--- Supplied material ---

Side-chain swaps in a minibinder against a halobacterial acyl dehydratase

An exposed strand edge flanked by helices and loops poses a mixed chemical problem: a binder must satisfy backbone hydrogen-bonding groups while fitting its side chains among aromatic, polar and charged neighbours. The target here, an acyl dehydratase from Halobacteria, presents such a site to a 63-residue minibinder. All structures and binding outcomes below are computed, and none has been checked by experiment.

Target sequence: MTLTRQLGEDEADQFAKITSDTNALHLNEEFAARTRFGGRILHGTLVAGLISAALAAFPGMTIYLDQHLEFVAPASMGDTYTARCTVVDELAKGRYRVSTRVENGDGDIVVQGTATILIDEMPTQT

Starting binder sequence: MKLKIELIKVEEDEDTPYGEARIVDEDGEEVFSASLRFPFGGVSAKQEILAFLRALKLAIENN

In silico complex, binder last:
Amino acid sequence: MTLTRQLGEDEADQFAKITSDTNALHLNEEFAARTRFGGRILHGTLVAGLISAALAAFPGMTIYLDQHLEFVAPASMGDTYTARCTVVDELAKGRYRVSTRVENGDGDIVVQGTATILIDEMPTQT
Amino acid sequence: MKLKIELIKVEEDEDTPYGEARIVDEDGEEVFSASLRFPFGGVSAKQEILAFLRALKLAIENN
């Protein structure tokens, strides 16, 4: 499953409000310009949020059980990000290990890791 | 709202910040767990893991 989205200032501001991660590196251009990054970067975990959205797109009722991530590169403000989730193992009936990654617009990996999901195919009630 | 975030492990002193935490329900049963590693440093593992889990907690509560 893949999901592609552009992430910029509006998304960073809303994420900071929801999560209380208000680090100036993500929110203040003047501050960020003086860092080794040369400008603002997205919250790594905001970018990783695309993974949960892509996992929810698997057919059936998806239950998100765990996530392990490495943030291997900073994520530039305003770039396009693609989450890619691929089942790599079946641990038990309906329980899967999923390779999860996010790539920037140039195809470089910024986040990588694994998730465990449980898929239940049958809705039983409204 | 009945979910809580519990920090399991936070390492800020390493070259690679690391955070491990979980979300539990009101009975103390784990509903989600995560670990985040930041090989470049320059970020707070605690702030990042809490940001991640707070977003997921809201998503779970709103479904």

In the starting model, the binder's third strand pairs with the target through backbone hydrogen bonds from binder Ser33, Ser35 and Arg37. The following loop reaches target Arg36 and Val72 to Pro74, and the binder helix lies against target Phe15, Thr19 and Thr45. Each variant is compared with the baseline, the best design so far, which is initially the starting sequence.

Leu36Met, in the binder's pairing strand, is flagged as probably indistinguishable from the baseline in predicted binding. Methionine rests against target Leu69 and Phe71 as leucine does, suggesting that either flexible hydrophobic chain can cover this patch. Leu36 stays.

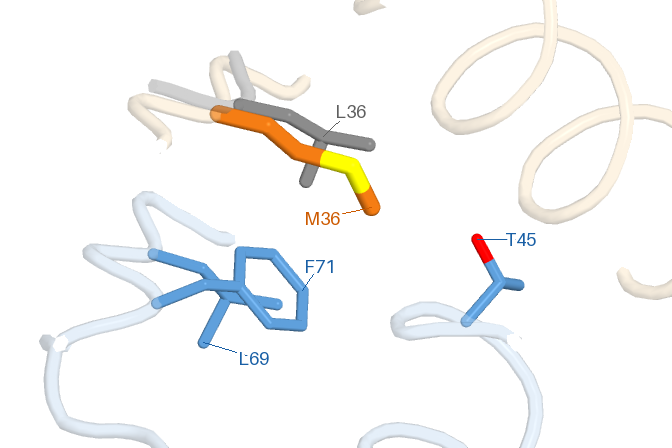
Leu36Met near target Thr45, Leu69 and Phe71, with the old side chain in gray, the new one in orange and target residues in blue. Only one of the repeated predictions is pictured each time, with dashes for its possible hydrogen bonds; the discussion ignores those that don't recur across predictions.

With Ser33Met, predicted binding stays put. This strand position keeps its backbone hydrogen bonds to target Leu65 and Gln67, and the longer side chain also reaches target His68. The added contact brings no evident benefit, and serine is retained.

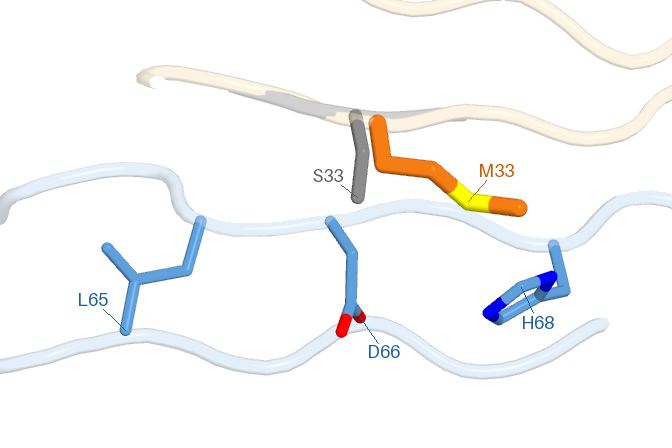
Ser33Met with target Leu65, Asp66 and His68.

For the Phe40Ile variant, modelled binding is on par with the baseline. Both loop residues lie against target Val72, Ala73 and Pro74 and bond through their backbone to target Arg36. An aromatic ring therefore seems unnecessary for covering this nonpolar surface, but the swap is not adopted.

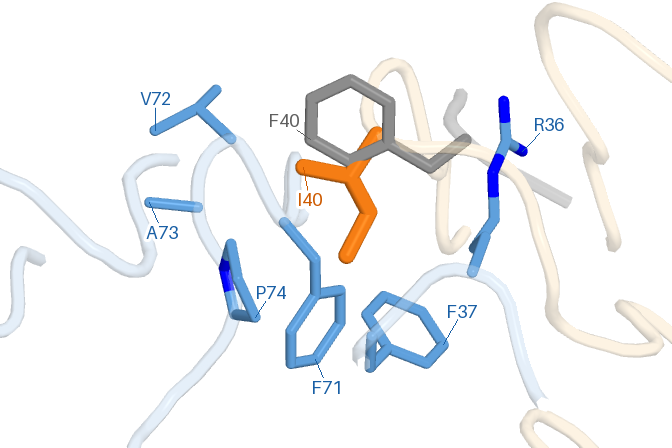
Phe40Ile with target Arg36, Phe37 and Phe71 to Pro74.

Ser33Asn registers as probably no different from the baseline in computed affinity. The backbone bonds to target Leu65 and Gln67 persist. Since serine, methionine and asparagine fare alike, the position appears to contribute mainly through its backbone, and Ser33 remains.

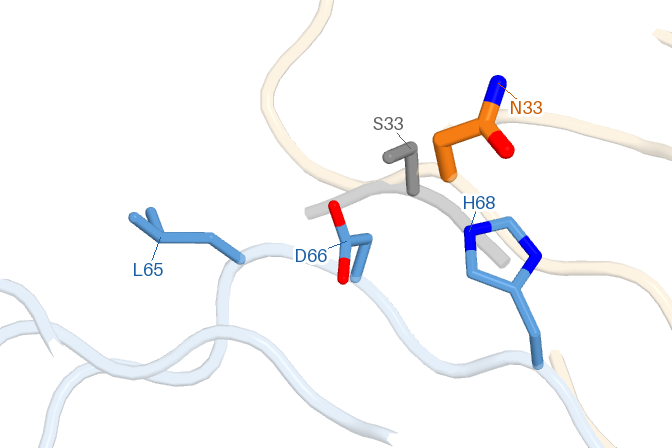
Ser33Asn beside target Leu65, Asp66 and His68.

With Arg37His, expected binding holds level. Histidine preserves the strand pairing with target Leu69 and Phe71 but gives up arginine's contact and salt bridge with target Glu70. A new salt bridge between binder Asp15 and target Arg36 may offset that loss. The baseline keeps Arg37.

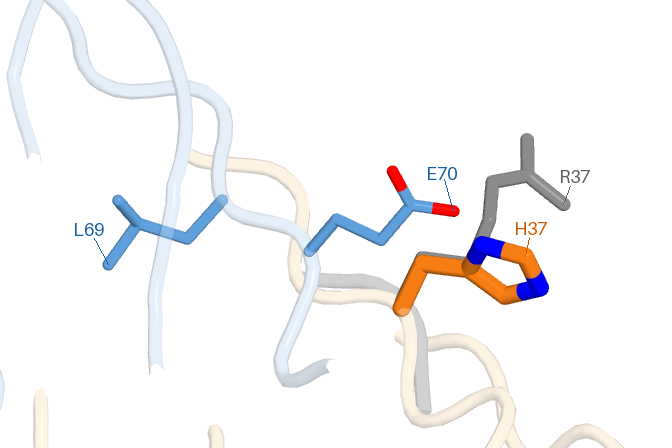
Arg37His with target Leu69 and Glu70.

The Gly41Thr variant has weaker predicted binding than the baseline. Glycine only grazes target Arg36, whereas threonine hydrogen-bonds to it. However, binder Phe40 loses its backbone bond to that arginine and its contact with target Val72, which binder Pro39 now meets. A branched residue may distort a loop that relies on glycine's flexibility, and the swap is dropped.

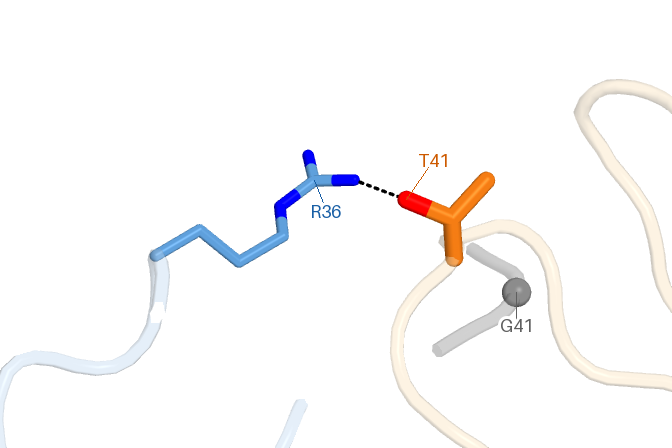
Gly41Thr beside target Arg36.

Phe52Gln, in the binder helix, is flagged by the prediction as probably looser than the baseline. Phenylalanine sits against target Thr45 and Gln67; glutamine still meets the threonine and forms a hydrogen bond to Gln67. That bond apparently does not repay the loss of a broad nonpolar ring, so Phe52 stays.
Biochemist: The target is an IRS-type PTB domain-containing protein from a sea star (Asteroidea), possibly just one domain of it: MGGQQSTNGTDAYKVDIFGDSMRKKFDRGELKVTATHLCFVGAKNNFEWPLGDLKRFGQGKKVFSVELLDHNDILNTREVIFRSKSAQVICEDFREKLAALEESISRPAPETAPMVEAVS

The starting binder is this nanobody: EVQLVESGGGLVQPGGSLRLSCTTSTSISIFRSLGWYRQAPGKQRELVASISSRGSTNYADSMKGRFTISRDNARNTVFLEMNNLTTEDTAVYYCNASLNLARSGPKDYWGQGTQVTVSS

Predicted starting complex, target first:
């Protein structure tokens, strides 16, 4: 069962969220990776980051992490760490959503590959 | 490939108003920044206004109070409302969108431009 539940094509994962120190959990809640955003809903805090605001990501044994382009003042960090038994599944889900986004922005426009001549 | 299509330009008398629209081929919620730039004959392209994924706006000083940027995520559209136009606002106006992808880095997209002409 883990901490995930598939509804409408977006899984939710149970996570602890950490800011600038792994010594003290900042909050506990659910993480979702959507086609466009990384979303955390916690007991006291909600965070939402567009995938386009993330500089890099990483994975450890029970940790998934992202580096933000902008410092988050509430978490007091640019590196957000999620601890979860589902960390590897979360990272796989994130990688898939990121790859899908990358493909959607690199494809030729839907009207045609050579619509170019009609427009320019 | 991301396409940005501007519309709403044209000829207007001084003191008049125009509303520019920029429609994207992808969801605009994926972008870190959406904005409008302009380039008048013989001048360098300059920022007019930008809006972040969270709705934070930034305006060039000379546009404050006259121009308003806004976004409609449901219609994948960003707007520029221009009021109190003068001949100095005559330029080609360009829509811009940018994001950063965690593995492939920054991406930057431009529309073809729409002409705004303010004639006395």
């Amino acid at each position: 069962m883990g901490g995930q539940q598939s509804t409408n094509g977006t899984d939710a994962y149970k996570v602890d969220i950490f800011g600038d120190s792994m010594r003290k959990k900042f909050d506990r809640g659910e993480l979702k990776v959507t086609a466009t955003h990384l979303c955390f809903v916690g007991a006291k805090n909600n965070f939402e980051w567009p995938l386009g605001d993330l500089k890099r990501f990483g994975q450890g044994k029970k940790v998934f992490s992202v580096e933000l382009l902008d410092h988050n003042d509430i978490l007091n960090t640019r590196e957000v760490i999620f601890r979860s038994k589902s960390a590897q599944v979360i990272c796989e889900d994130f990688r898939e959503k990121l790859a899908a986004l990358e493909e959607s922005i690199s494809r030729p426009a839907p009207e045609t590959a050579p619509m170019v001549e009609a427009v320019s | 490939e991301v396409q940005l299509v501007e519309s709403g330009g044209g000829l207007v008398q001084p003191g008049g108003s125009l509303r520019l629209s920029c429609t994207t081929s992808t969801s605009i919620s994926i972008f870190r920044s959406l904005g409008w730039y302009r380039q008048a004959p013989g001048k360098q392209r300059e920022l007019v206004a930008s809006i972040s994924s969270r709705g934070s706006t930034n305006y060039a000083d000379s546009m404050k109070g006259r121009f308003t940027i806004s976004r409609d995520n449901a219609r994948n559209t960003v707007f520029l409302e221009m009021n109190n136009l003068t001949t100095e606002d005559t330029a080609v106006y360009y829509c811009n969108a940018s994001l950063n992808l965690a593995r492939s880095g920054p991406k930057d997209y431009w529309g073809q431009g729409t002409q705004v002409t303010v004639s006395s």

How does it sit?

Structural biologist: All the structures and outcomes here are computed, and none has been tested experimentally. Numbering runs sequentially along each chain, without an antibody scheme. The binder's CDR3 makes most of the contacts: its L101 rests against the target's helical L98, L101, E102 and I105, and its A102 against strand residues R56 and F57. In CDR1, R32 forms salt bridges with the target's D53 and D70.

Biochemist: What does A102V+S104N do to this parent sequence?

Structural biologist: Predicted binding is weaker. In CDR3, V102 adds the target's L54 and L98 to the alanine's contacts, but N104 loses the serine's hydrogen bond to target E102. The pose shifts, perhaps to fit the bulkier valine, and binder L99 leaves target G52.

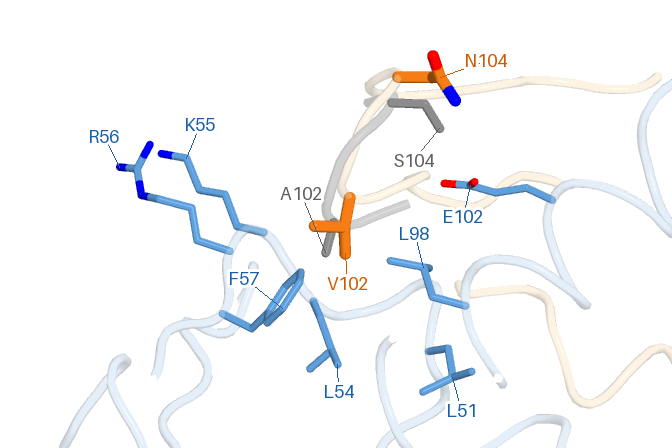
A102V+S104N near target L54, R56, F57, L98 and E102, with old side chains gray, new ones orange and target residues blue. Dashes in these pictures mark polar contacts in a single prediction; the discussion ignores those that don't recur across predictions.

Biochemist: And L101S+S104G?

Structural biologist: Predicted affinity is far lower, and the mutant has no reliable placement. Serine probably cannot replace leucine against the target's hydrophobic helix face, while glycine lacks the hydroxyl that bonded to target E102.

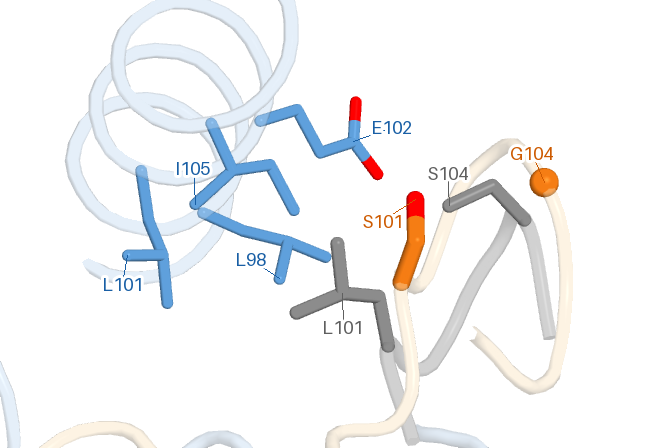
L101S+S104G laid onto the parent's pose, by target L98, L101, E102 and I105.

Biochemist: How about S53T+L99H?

---

- **Work task**
In the entries above, find the line containing "Leu36Met near target" and the line containing "Phe40Ile with target", then copy both and every line between them exactly, without any picture.

- **Reply**
Leu36Met near target Thr45, Leu69 and Phe71, with the old side chain in gray, the new one in orange and target residues in blue. Only one of the repeated predictions is pictured each time, with dashes for its possible hydrogen bonds; the discussion ignores those that don't recur across predictions.

With Ser33Met, predicted binding stays put. This strand position keeps its backbone hydrogen bonds to target Leu65 and Gln67, and the longer side chain also reaches target His68. The added contact brings no evident benefit, and serine is retained.

Ser33Met with target Leu65, Asp66 and His68.

For the Phe40Ile variant, modelled binding is on par with the baseline. Both loop residues lie against target Val72, Ala73 and Pro74 and bond through their backbone to target Arg36. An aromatic ring therefore seems unnecessary for covering this nonpolar surface, but the swap is not adopted.

Phe40Ile with target Arg36, Phe37 and Phe71 to Pro74.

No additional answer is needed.